Despite systemic steroids being a commonly discussed treatment option for suprachoroidal hemorrhage (SCH), their use has not been directly studied. In new research determining factors associated with visual and anatomic outcomes of SCH, a team from the University of Penn and Cairo University found that steroids improve visual acuity, final acuity and odds of anatomic success.

A total of 413 eyes from 49 studies published between 1990 and 2022 were included, with a mean age of 60.8 years and follow-up of 13.8 months. Among 145 eyes with at least six months of follow-up, the mean gain in visual acuity was -0.98 (0.89) logMAR.

“We found some evidence that eyes with more severe SCH (e.g., those precipitated by corneal surgery or presenting with expulsive SCH) were more likely to receive systemic steroids, a difference that would be expected to weaken the observed benefit of systemic steroids,” the authors explained. “However, we still observed significantly better change in vision, final vision and anatomic success among patients receiving systemic steroids.”

In contrast, surgical technique and timing of surgery, were not clearly associated with better change in visual acuity.

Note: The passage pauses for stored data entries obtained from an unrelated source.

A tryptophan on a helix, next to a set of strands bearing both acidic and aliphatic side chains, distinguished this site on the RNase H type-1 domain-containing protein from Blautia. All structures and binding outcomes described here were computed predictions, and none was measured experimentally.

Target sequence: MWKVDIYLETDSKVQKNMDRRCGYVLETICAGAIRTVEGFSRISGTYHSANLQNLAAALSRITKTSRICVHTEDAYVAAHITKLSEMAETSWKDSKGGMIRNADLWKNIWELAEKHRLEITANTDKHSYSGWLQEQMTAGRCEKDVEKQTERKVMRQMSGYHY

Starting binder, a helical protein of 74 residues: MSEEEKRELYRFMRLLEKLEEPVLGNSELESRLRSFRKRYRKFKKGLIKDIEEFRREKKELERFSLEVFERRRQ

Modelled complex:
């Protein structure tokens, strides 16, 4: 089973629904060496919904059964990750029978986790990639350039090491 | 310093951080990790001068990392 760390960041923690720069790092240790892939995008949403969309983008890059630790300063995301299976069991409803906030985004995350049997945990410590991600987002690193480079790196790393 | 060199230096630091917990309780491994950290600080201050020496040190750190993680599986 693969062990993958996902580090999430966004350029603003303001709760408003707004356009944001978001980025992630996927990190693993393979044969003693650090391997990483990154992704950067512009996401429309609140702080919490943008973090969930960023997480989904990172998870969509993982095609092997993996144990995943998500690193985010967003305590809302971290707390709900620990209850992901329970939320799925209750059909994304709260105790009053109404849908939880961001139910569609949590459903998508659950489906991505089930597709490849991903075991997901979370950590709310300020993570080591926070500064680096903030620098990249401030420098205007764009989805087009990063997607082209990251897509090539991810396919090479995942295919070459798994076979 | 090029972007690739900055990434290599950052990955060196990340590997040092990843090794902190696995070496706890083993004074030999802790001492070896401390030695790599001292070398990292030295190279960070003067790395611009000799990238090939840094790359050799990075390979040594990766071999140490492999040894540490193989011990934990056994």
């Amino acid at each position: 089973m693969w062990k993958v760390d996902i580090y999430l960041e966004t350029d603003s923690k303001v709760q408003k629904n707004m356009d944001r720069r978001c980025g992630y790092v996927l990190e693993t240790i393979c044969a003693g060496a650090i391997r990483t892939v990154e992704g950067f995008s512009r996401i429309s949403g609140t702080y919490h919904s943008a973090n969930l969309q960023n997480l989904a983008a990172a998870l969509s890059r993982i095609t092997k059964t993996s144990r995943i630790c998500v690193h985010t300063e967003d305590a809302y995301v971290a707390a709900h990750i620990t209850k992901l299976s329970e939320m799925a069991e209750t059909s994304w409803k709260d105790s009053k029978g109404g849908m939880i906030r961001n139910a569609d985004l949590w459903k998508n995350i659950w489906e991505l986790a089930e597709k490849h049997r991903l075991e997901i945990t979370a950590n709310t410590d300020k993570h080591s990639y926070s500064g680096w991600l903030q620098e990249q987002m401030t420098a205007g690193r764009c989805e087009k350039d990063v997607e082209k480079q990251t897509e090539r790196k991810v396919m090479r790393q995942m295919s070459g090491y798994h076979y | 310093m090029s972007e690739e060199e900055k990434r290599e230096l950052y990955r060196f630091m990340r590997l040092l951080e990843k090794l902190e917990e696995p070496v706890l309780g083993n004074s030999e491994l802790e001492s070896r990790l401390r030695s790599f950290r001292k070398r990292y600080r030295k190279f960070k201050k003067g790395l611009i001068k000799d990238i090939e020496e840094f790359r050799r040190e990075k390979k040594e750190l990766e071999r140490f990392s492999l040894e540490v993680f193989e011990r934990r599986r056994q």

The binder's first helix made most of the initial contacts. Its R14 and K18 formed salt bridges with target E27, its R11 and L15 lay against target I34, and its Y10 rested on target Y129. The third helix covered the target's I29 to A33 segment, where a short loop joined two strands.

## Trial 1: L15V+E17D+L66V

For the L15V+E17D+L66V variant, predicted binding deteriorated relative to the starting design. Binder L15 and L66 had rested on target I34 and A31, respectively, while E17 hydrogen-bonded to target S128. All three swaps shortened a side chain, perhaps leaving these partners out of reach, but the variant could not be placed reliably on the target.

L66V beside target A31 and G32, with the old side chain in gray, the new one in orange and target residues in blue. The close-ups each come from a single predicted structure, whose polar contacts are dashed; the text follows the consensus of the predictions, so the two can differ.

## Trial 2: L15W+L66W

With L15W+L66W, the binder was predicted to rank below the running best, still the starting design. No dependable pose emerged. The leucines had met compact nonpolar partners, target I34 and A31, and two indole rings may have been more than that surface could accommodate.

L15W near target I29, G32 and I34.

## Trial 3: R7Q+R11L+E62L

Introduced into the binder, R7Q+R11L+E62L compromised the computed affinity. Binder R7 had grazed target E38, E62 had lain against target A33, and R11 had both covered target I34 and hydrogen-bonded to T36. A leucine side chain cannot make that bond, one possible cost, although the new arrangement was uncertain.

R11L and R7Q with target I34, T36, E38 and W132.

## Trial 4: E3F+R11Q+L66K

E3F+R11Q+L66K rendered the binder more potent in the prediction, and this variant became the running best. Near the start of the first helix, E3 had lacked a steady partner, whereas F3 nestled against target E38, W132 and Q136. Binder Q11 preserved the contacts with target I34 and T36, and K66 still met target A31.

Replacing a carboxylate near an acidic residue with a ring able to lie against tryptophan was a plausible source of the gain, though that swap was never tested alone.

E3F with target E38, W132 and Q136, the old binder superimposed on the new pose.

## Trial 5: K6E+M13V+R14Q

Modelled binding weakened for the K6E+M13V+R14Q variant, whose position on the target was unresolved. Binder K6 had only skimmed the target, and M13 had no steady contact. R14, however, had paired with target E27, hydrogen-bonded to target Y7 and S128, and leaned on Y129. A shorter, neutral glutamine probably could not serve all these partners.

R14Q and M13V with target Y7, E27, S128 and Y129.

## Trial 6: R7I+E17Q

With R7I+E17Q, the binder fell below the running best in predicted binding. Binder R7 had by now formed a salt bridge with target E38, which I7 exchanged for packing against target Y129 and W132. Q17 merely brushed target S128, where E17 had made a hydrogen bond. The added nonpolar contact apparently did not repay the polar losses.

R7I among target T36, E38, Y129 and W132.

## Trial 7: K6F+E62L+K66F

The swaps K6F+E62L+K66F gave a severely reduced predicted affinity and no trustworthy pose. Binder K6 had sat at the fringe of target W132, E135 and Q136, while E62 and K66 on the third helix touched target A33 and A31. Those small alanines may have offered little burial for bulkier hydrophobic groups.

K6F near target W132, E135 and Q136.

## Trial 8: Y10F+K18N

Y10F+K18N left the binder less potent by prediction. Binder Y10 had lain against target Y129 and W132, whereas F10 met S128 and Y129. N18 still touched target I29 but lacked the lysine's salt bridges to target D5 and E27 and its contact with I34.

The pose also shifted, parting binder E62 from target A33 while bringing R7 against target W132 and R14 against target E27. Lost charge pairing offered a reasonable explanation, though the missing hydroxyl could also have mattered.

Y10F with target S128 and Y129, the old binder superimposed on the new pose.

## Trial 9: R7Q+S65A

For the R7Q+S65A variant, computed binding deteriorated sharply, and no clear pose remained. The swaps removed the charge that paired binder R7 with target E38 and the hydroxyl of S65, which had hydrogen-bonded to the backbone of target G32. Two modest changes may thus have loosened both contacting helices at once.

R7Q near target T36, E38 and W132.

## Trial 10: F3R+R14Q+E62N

The mechanism for a potential benefit of systemic steroids for SCH is unclear, the authors noted, but pathophysiologic studies suggest that steroids may help restore the normal balance of fluid flow in the suprachoroidal space.

“Under physiologic conditions, the suprachoroidal space is kept empty in part due to osmotic forces, as there are more colloids in the choroidal veins compared to the suprachoroidal space,” the authors explained in their paper for Retina. “Inflammation reduces osmotic forces by accelerating breakdown of hemoglobin and increasing vascular leakage, allowing albumin and other proteins to enter the suprachoroidal space, where there is no lymphatic system or enzymatic breakdown to facilitate clearance. By reducing inflammation, steroids may help restore these osmotic forces to facilitate resolution of SCH.”

Systemic steroids have been shown to restore photoreceptor volume in the setting of inflammatory chorioretinopathies, and reducing inflammation may help preserve retinal integrity in SCH, the authors added.

They also found that SCH precipitated by corneal surgeries was associated with worse change in logMAR VA than SCH precipitated by other types of surgeries, although they note this finding should be interpreted in light of the small number of eyes with corneal surgery-associated SCH. “In a review of SCH occurring during penetrating keratoplasty, Bandivadekar et al. noted that visual outcomes tended to be poor and attributed this to the open-sky nature of penetrating keratoplasty, leading to a higher risk of SCH progressing to expulsive hemorrhage,” the authors noted.

Liu T, Elnahry AG, Tauqeer Z, et al. Factors associated with outcomes of suprachoroidal hemorrhage: an individual participant data systemic review. Retina. March 6, 2024. [Epub ahead of print].